Still, Davies himself is convinced that these arguments have force. Rather than a unique, “just-so” universe that will only be understandable in the light of a truly final theory, or an “absurd” universe that just happens to have its properties randomly dialled-in for no underlying reason at all, he prefers what he proudly refers to as teleological explanations: a so-called “life principle” arising out of physical laws that only become definitely determined as the universe evolves, or the even more mysterious “closed explanatory loop” adapted from J.A. Wheeler that somehow brings itself into existence with meaning as well as physics: “the universe explains observers, and observers explain the universe.”

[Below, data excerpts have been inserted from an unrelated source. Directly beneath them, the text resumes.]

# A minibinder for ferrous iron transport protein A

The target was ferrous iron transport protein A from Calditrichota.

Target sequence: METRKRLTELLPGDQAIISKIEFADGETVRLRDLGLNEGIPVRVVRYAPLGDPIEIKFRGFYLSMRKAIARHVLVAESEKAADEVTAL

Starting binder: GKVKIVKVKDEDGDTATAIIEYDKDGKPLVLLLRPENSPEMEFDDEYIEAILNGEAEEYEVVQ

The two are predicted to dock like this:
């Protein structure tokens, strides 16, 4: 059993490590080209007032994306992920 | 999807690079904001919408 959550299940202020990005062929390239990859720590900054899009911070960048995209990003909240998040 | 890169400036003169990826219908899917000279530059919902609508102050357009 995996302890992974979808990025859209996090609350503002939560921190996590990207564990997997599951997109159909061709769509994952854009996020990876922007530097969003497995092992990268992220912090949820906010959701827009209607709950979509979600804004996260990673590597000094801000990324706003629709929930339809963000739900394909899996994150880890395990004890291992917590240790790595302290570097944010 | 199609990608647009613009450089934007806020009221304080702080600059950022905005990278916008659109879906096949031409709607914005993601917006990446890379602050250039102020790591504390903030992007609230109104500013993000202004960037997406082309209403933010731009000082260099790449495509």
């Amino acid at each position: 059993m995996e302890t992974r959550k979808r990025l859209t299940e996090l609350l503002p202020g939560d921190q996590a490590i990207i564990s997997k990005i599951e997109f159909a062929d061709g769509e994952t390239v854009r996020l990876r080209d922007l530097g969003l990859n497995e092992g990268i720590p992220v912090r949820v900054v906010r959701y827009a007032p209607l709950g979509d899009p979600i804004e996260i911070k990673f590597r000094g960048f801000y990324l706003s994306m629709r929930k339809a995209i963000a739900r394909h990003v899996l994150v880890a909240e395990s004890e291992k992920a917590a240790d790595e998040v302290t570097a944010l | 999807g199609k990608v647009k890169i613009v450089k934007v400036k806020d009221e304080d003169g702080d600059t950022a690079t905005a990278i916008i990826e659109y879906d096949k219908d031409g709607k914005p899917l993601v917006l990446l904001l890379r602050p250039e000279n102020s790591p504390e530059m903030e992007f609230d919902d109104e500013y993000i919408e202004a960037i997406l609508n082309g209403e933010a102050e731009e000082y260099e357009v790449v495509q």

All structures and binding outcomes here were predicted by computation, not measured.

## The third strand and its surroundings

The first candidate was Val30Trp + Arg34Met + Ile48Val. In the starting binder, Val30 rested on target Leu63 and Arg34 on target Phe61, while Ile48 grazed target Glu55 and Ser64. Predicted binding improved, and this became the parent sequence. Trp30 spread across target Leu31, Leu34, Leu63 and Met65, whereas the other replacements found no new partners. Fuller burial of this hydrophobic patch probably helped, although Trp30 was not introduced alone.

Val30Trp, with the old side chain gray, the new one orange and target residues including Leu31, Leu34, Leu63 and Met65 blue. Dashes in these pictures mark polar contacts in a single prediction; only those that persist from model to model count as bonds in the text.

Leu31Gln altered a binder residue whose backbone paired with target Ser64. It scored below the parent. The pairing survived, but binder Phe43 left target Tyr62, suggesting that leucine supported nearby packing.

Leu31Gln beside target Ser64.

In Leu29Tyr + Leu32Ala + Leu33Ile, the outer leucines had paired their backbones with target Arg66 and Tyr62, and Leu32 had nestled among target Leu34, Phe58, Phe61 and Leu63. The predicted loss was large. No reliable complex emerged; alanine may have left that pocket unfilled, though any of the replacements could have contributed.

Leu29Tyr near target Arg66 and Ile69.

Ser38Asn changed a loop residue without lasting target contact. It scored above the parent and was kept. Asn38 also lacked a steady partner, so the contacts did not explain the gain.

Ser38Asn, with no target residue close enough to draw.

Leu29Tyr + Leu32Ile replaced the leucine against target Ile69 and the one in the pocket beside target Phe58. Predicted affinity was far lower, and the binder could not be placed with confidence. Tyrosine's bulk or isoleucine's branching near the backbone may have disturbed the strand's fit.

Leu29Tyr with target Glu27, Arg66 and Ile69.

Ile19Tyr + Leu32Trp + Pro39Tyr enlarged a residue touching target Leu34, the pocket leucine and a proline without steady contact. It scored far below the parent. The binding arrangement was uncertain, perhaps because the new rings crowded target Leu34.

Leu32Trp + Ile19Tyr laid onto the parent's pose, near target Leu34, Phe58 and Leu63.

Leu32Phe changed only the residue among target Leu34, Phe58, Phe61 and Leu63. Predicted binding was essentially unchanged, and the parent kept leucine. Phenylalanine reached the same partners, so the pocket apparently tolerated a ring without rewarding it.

Davies says, “nobody would deny that atoms, stars and galaxies are fundamental features of the Universe.” He needs to be careful of his use of “fundamental”; clearly these things are emergent properties of the universe – and it is exactly this emergence out of quarks, or strings, or whatever lies at the bottom that gives force to anthropic arguments at all. He goes on “it seems clear that life (and mind… and culture, too) is an equally significant step on the path of cosmic evolution.” That’s certainly true, at least if you are one of the living beings, with a mind, inside the only culture we know of. But just as the Universe doesn’t need an “atom principle” to ensure that atoms are formed, or even a “carbon principle” to enforce the details of stellar nucleosynthesis worried about by Hoyle, it’s not clear that we should elevate the existence of life to something in a need of a proximate cause separate from the laws of physics themselves, the same laws responsible for those atoms and nuclei. Just because we’re not yet able to understand why the universe supports life, doesn’t mean we need some external “life principle” behind it. Indeed, this is just the criticism correctly levelled by Davies himself against the proponents of Intelligent Design: just because we’re not yet able to understand the evolution of (say) the mechanism of the flagellum, doesn’t mean it didn’t evolve.

Still, these ideas are entertaining, if only barely coherent. And along the way, Davies highlights some of their weirder repercussions. Chief among them is something that philosopher Nick Bostrom has called the “Presumptuous Philosopher Problem”: if you take anthropic arguments at face value, they give you one factor in a “prior probability” for different theories of the Universe, proportional to the number of intelligent species (or possibly human-like species) that are predicted in such a theory. A realistic calculation is impossible with current knowledge, but the rub is that we should a priori prefer theories that predict more intelligences, rather than fewer — which probably means that all else being equal, we should prefer vast universes to tiny ones, perhaps by odds that no observational evidence could possibly overcome. In particular, Bostrom (and Davies) uses this to point out that we should probably take seriously the possibility that we are living, Matrix-like, in a computer simulation, since (if they are possible at all — another hotly-debated philosophical topic which I shall ignore) simulated minds could be more common than real ones.

Getting to this point, however, we realize that we’ve circled round to something philosophers have been worrying about for longer than physicists: how do I know I’m not a ‘brain in a vat’? This strain of scepticism started with Descartes and was only quashed by Wittgenstein and his followers in the last century. Wittgenstein famously said, “Whereof one cannot speak, thereof one must be silent” and perhaps, in the absence of better theories and data to support them, that’s how physicists should treat anthropic questions.